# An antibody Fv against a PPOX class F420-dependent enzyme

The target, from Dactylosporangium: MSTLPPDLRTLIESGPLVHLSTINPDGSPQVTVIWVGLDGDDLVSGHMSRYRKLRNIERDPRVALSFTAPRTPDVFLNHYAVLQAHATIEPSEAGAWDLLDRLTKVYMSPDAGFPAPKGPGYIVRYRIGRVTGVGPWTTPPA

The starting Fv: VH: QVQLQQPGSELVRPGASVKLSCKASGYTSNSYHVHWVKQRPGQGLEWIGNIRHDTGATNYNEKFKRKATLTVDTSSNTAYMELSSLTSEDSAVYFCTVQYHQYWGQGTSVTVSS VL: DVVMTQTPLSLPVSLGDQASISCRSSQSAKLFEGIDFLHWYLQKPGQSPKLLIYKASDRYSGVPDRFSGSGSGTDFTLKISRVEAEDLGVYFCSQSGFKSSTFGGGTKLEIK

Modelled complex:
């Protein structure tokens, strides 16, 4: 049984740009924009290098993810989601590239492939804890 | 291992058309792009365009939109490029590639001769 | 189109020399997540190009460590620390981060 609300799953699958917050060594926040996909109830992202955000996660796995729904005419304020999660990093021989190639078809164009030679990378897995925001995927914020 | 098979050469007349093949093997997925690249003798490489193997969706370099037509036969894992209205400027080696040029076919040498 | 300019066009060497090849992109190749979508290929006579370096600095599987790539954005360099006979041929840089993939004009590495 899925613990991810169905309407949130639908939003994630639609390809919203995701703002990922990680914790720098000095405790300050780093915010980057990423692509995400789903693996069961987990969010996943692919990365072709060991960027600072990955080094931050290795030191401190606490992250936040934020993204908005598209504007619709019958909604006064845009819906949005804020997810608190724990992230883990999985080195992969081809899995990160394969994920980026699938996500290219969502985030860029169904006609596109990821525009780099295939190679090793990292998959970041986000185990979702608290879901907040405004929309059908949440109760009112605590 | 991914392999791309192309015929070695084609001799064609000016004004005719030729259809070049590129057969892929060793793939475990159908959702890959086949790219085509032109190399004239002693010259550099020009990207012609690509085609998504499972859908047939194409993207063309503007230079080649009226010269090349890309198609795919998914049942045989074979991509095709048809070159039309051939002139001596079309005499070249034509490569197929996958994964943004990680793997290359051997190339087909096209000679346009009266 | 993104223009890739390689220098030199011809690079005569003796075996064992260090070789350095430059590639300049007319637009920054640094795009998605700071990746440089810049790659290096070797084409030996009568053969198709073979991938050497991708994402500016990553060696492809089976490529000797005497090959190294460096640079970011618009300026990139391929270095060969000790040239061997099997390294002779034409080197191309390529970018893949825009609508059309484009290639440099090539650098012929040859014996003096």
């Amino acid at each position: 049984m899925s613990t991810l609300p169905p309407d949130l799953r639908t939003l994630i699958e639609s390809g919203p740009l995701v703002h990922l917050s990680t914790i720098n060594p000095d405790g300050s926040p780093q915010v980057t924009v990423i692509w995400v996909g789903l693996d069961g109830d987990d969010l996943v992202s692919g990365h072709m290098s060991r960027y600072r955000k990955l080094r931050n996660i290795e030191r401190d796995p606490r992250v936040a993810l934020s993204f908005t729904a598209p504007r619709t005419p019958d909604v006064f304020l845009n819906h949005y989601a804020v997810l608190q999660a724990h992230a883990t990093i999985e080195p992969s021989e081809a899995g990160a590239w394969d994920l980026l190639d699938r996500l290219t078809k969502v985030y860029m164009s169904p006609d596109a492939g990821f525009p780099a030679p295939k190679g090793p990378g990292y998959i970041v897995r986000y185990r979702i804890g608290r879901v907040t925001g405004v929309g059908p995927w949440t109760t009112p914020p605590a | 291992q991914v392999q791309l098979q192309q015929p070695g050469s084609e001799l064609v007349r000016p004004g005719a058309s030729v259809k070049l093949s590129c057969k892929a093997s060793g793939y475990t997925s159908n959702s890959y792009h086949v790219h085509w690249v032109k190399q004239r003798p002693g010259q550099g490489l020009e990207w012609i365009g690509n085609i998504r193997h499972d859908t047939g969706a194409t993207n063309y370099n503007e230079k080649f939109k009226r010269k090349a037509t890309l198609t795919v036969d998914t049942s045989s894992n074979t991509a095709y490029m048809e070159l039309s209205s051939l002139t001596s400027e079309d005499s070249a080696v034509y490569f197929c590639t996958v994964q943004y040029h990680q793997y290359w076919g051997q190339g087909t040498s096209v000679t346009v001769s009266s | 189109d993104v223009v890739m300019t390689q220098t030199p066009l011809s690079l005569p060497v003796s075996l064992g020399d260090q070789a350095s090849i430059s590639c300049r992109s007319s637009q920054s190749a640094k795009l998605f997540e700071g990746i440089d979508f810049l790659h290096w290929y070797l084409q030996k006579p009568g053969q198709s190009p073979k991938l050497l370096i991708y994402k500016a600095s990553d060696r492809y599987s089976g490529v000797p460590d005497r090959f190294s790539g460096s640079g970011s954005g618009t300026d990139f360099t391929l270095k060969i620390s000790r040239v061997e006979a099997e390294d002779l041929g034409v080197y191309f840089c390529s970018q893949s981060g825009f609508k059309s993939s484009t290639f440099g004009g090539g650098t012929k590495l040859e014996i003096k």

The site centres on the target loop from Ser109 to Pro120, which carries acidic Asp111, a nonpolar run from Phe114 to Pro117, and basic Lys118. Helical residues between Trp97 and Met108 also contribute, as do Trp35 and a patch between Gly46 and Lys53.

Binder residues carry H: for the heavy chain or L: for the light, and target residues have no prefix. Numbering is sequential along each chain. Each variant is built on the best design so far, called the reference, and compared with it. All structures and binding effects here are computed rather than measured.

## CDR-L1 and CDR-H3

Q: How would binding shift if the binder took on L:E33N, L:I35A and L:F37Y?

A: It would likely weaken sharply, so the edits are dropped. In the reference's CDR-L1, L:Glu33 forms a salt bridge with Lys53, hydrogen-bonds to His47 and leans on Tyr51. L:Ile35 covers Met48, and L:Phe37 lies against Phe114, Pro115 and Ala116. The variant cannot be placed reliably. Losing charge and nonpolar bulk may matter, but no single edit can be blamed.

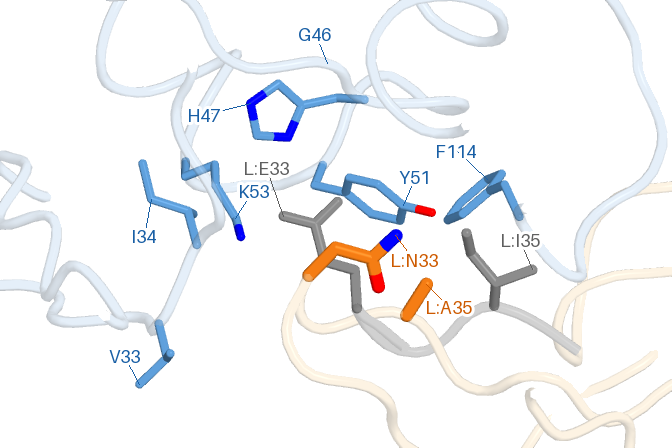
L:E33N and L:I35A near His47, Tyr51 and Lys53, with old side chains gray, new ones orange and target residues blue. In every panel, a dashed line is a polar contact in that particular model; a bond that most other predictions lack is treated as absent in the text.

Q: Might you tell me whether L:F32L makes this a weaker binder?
+++++
Retype every entry exactly as written, but omit the pictures.

# An antibody Fv against a PPOX class F420-dependent enzyme

The target, from Dactylosporangium: MSTLPPDLRTLIESGPLVHLSTINPDGSPQVTVIWVGLDGDDLVSGHMSRYRKLRNIERDPRVALSFTAPRTPDVFLNHYAVLQAHATIEPSEAGAWDLLDRLTKVYMSPDAGFPAPKGPGYIVRYRIGRVTGVGPWTTPPA

The starting Fv: VH: QVQLQQPGSELVRPGASVKLSCKASGYTSNSYHVHWVKQRPGQGLEWIGNIRHDTGATNYNEKFKRKATLTVDTSSNTAYMELSSLTSEDSAVYFCTVQYHQYWGQGTSVTVSS VL: DVVMTQTPLSLPVSLGDQASISCRSSQSAKLFEGIDFLHWYLQKPGQSPKLLIYKASDRYSGVPDRFSGSGSGTDFTLKISRVEAEDLGVYFCSQSGFKSSTFGGGTKLEIK

Modelled complex:
């Protein structure tokens, strides 16, 4: 049984740009924009290098993810989601590239492939804890 | 291992058309792009365009939109490029590639001769 | 189109020399997540190009460590620390981060 609300799953699958917050060594926040996909109830992202955000996660796995729904005419304020999660990093021989190639078809164009030679990378897995925001995927914020 | 098979050469007349093949093997997925690249003798490489193997969706370099037509036969894992209205400027080696040029076919040498 | 300019066009060497090849992109190749979508290929006579370096600095599987790539954005360099006979041929840089993939004009590495 899925613990991810169905309407949130639908939003994630639609390809919203995701703002990922990680914790720098000095405790300050780093915010980057990423692509995400789903693996069961987990969010996943692919990365072709060991960027600072990955080094931050290795030191401190606490992250936040934020993204908005598209504007619709019958909604006064845009819906949005804020997810608190724990992230883990999985080195992969081809899995990160394969994920980026699938996500290219969502985030860029169904006609596109990821525009780099295939190679090793990292998959970041986000185990979702608290879901907040405004929309059908949440109760009112605590 | 991914392999791309192309015929070695084609001799064609000016004004005719030729259809070049590129057969892929060793793939475990159908959702890959086949790219085509032109190399004239002693010259550099020009990207012609690509085609998504499972859908047939194409993207063309503007230079080649009226010269090349890309198609795919998914049942045989074979991509095709048809070159039309051939002139001596079309005499070249034509490569197929996958994964943004990680793997290359051997190339087909096209000679346009009266 | 993104223009890739390689220098030199011809690079005569003796075996064992260090070789350095430059590639300049007319637009920054640094795009998605700071990746440089810049790659290096070797084409030996009568053969198709073979991938050497991708994402500016990553060696492809089976490529000797005497090959190294460096640079970011618009300026990139391929270095060969000790040239061997099997390294002779034409080197191309390529970018893949825009609508059309484009290639440099090539650098012929040859014996003096």
């Amino acid at each position: 049984m899925s613990t991810l609300p169905p309407d949130l799953r639908t939003l994630i699958e639609s390809g919203p740009l995701v703002h990922l917050s990680t914790i720098n060594p000095d405790g300050s926040p780093q915010v980057t924009v990423i692509w995400v996909g789903l693996d069961g109830d987990d969010l996943v992202s692919g990365h072709m290098s060991r960027y600072r955000k990955l080094r931050n996660i290795e030191r401190d796995p606490r992250v936040a993810l934020s993204f908005t729904a598209p504007r619709t005419p019958d909604v006064f304020l845009n819906h949005y989601a804020v997810l608190q999660a724990h992230a883990t990093i999985e080195p992969s021989e081809a899995g990160a590239w394969d994920l980026l190639d699938r996500l290219t078809k969502v985030y860029m164009s169904p006609d596109a492939g990821f525009p780099a030679p295939k190679g090793p990378g990292y998959i970041v897995r986000y185990r979702i804890g608290r879901v907040t925001g405004v929309g059908p995927w949440t109760t009112p914020p605590a | 291992q991914v392999q791309l098979q192309q015929p070695g050469s084609e001799l064609v007349r000016p004004g005719a058309s030729v259809k070049l093949s590129c057969k892929a093997s060793g793939y475990t997925s159908n959702s890959y792009h086949v790219h085509w690249v032109k190399q004239r003798p002693g010259q550099g490489l020009e990207w012609i365009g690509n085609i998504r193997h499972d859908t047939g969706a194409t993207n063309y370099n503007e230079k080649f939109k009226r010269k090349a037509t890309l198609t795919v036969d998914t049942s045989s894992n074979t991509a095709y490029m048809e070159l039309s209205s051939l002139t001596s400027e079309d005499s070249a080696v034509y490569f197929c590639t996958v994964q943004y040029h990680q793997y290359w076919g051997q190339g087909t040498s096209v000679t346009v001769s009266s | 189109d993104v223009v890739m300019t390689q220098t030199p066009l011809s690079l005569p060497v003796s075996l064992g020399d260090q070789a350095s090849i430059s590639c300049r992109s007319s637009q920054s190749a640094k795009l998605f997540e700071g990746i440089d979508f810049l790659h290096w290929y070797l084409q030996k006579p009568g053969q198709s190009p073979k991938l050497l370096i991708y994402k500016a600095s990553d060696r492809y599987s089976g490529v000797p460590d005497r090959f190294s790539g460096s640079g970011s954005g618009t300026d990139f360099t391929l270095k060969i620390s000790r040239v061997e006979a099997e390294d002779l041929g034409v080197y191309f840089c390529s970018q893949s981060g825009f609508k059309s993939s484009t290639f440099g004009g090539g650098t012929k590495l040859e014996i003096k």

The site centres on the target loop from Ser109 to Pro120, which carries acidic Asp111, a nonpolar run from Phe114 to Pro117, and basic Lys118. Helical residues between Trp97 and Met108 also contribute, as do Trp35 and a patch between Gly46 and Lys53.

Binder residues carry H: for the heavy chain or L: for the light, and target residues have no prefix. Numbering is sequential along each chain. Each variant is built on the best design so far, called the reference, and compared with it. All structures and binding effects here are computed rather than measured.

## CDR-L1 and CDR-H3

Q: How would binding shift if the binder took on L:E33N, L:I35A and L:F37Y?

A: It would likely weaken sharply, so the edits are dropped. In the reference's CDR-L1, L:Glu33 forms a salt bridge with Lys53, hydrogen-bonds to His47 and leans on Tyr51. L:Ile35 covers Met48, and L:Phe37 lies against Phe114, Pro115 and Ala116. The variant cannot be placed reliably. Losing charge and nonpolar bulk may matter, but no single edit can be blamed.

L:E33N and L:I35A near His47, Tyr51 and Lys53, with old side chains gray, new ones orange and target residues blue. In every panel, a dashed line is a polar contact in that particular model; a bond that most other predictions lack is treated as absent in the text.

Q: Might you tell me whether L:F32L makes this a weaker binder?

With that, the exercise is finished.